### [THE TASK]
Taking only the lines of the data below from the line with "## A hydroxyl at position 55" to the line with "What if Val59Ile", ends included, write them out exactly and without pictures.

····················

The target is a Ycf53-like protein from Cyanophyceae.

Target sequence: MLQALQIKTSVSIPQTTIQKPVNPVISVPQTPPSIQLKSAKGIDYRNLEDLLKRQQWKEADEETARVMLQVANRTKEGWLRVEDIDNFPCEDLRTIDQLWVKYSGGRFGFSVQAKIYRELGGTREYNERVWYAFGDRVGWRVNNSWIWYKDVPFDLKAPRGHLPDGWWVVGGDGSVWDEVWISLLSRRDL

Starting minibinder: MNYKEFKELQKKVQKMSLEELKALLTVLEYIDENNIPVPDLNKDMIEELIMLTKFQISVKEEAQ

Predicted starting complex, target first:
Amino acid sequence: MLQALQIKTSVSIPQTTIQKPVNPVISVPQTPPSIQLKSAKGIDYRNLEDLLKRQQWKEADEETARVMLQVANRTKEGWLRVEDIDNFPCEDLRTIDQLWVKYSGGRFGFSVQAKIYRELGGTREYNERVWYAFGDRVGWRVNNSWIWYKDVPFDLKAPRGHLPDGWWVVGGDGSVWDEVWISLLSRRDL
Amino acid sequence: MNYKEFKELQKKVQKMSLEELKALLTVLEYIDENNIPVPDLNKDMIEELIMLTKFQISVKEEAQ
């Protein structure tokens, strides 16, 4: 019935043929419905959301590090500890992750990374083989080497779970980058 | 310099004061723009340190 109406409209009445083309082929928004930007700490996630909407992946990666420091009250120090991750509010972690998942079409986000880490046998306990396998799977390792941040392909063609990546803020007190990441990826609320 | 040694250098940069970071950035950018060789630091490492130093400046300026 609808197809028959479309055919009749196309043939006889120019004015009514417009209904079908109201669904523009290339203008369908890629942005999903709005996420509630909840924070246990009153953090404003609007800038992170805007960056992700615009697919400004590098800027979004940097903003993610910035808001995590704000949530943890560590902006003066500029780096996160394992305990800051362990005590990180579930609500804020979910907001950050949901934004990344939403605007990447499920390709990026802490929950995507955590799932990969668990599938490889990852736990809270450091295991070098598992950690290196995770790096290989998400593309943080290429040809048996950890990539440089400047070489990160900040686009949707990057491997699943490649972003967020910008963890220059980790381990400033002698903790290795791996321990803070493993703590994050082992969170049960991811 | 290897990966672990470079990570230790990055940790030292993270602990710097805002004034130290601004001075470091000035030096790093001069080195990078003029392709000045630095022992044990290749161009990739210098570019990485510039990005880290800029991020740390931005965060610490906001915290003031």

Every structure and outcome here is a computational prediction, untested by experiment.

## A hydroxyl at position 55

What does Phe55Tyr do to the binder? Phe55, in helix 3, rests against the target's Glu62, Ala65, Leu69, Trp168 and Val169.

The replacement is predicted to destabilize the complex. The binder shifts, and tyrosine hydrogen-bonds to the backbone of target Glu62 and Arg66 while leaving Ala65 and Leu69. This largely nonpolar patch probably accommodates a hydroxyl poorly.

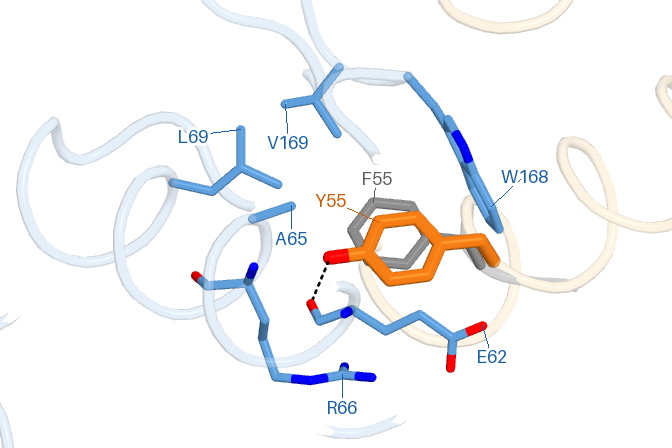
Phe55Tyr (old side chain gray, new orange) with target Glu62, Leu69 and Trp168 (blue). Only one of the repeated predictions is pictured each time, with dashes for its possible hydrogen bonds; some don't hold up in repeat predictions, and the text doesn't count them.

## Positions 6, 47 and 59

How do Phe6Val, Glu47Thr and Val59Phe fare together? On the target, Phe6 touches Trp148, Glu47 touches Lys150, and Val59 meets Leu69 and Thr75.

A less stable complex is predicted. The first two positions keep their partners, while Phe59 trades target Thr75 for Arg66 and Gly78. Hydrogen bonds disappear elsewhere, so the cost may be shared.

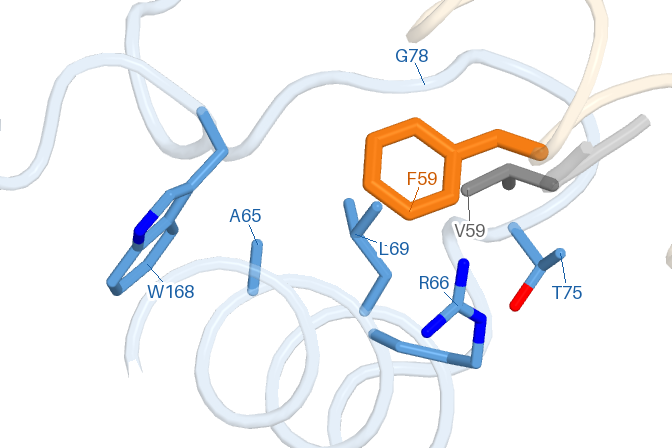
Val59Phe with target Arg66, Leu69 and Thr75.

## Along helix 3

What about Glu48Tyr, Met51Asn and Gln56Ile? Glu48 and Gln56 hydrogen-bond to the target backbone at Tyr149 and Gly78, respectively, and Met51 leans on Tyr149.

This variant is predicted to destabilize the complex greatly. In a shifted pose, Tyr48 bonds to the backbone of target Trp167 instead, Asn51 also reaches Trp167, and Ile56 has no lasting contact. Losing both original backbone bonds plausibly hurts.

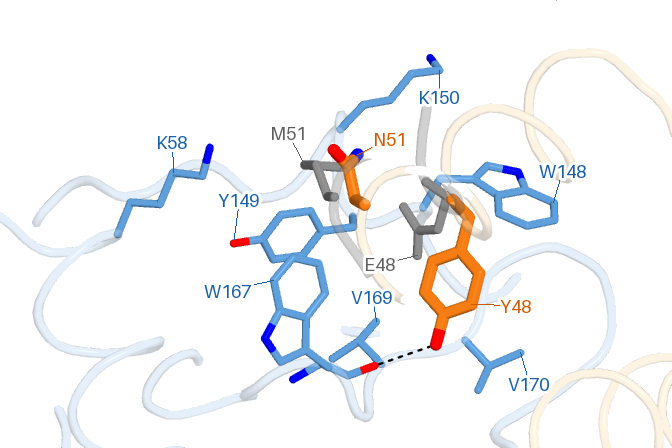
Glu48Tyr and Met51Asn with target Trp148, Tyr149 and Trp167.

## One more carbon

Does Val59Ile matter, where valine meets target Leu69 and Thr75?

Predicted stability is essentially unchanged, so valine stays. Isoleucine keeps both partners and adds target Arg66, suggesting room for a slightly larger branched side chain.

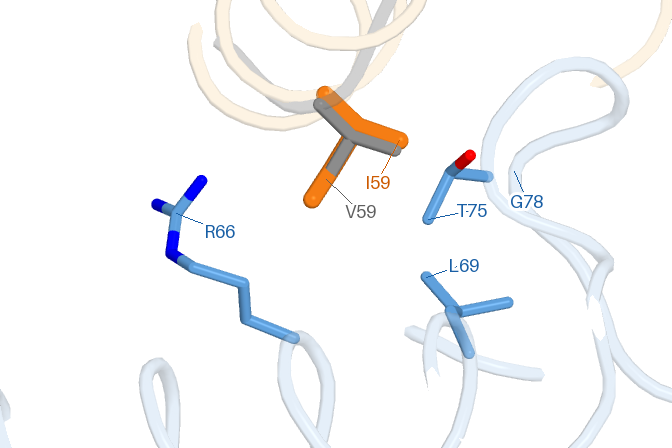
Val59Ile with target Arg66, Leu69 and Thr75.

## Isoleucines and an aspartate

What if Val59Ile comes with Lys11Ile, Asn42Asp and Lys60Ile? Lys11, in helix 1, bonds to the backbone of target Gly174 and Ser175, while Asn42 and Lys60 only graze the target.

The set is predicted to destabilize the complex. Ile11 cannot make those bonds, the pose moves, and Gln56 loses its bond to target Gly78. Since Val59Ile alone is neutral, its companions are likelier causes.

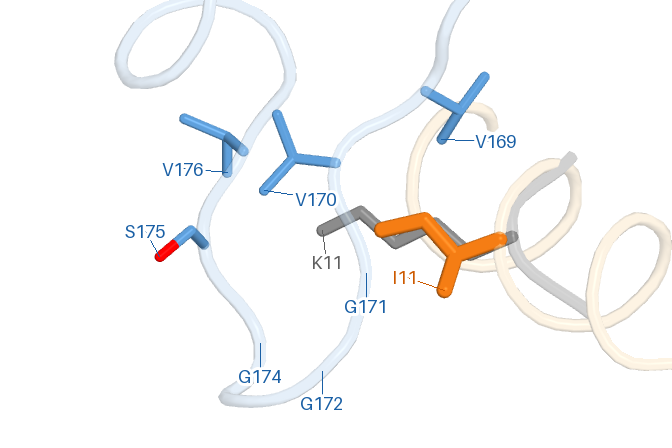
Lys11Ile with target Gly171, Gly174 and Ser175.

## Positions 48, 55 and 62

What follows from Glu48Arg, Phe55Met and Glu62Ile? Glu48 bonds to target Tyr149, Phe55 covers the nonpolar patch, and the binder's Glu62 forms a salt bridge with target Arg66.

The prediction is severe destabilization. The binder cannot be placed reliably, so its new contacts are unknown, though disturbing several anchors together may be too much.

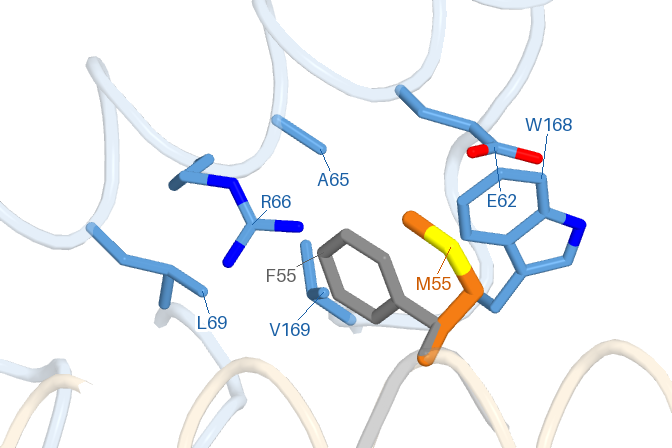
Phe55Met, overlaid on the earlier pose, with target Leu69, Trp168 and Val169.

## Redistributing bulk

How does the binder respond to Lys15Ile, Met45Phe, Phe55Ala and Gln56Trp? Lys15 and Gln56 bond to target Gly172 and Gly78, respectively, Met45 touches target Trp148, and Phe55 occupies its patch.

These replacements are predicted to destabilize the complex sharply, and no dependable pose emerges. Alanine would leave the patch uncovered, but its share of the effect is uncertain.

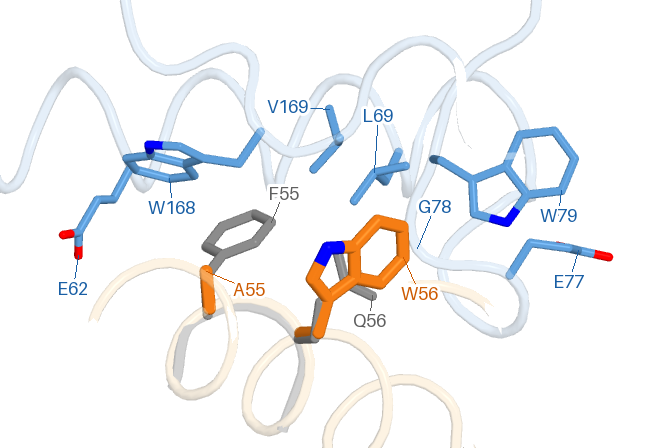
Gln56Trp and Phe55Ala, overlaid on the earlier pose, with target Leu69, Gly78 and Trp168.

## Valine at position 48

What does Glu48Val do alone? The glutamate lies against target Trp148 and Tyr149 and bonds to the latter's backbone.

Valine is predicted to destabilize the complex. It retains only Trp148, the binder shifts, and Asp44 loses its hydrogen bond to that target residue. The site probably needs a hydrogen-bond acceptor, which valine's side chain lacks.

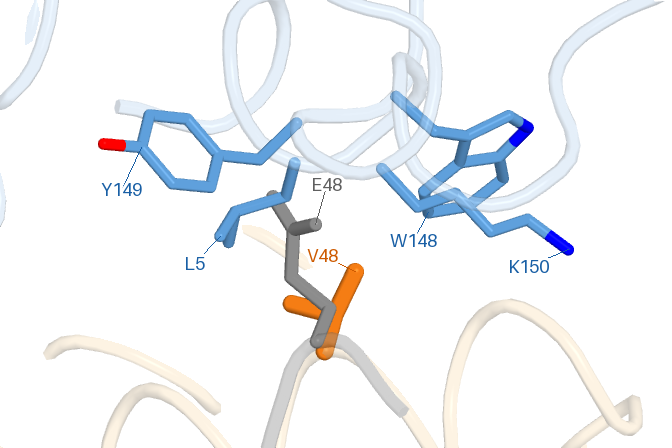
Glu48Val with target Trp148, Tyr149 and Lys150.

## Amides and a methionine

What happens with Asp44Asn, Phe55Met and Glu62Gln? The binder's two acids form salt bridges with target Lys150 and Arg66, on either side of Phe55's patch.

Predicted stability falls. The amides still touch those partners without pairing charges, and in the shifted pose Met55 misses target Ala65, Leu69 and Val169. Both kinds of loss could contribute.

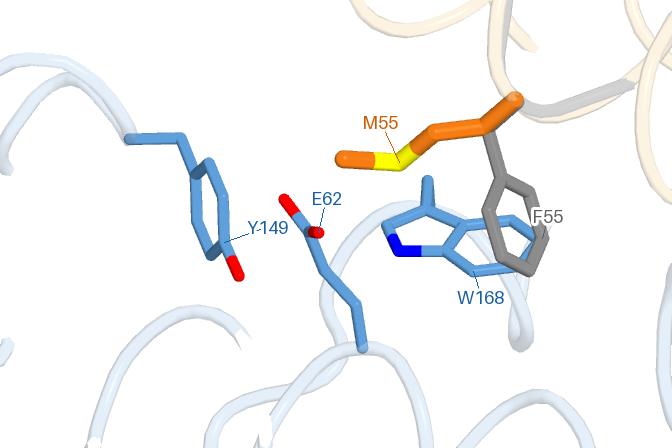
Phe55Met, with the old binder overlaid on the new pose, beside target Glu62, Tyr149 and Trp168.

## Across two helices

····················

### [RESPONSE]
## A hydroxyl at position 55

What does Phe55Tyr do to the binder? Phe55, in helix 3, rests against the target's Glu62, Ala65, Leu69, Trp168 and Val169.

The replacement is predicted to destabilize the complex. The binder shifts, and tyrosine hydrogen-bonds to the backbone of target Glu62 and Arg66 while leaving Ala65 and Leu69. This largely nonpolar patch probably accommodates a hydroxyl poorly.

Phe55Tyr (old side chain gray, new orange) with target Glu62, Leu69 and Trp168 (blue). Only one of the repeated predictions is pictured each time, with dashes for its possible hydrogen bonds; some don't hold up in repeat predictions, and the text doesn't count them.

## Positions 6, 47 and 59

How do Phe6Val, Glu47Thr and Val59Phe fare together? On the target, Phe6 touches Trp148, Glu47 touches Lys150, and Val59 meets Leu69 and Thr75.

A less stable complex is predicted. The first two positions keep their partners, while Phe59 trades target Thr75 for Arg66 and Gly78. Hydrogen bonds disappear elsewhere, so the cost may be shared.

Val59Phe with target Arg66, Leu69 and Thr75.

## Along helix 3

What about Glu48Tyr, Met51Asn and Gln56Ile? Glu48 and Gln56 hydrogen-bond to the target backbone at Tyr149 and Gly78, respectively, and Met51 leans on Tyr149.

This variant is predicted to destabilize the complex greatly. In a shifted pose, Tyr48 bonds to the backbone of target Trp167 instead, Asn51 also reaches Trp167, and Ile56 has no lasting contact. Losing both original backbone bonds plausibly hurts.

Glu48Tyr and Met51Asn with target Trp148, Tyr149 and Trp167.

## One more carbon

Does Val59Ile matter, where valine meets target Leu69 and Thr75?

Predicted stability is essentially unchanged, so valine stays. Isoleucine keeps both partners and adds target Arg66, suggesting room for a slightly larger branched side chain.

Val59Ile with target Arg66, Leu69 and Thr75.

## Isoleucines and an aspartate

What if Val59Ile comes with Lys11Ile, Asn42Asp and Lys60Ile? Lys11, in helix 1, bonds to the backbone of target Gly174 and Ser175, while Asn42 and Lys60 only graze the target.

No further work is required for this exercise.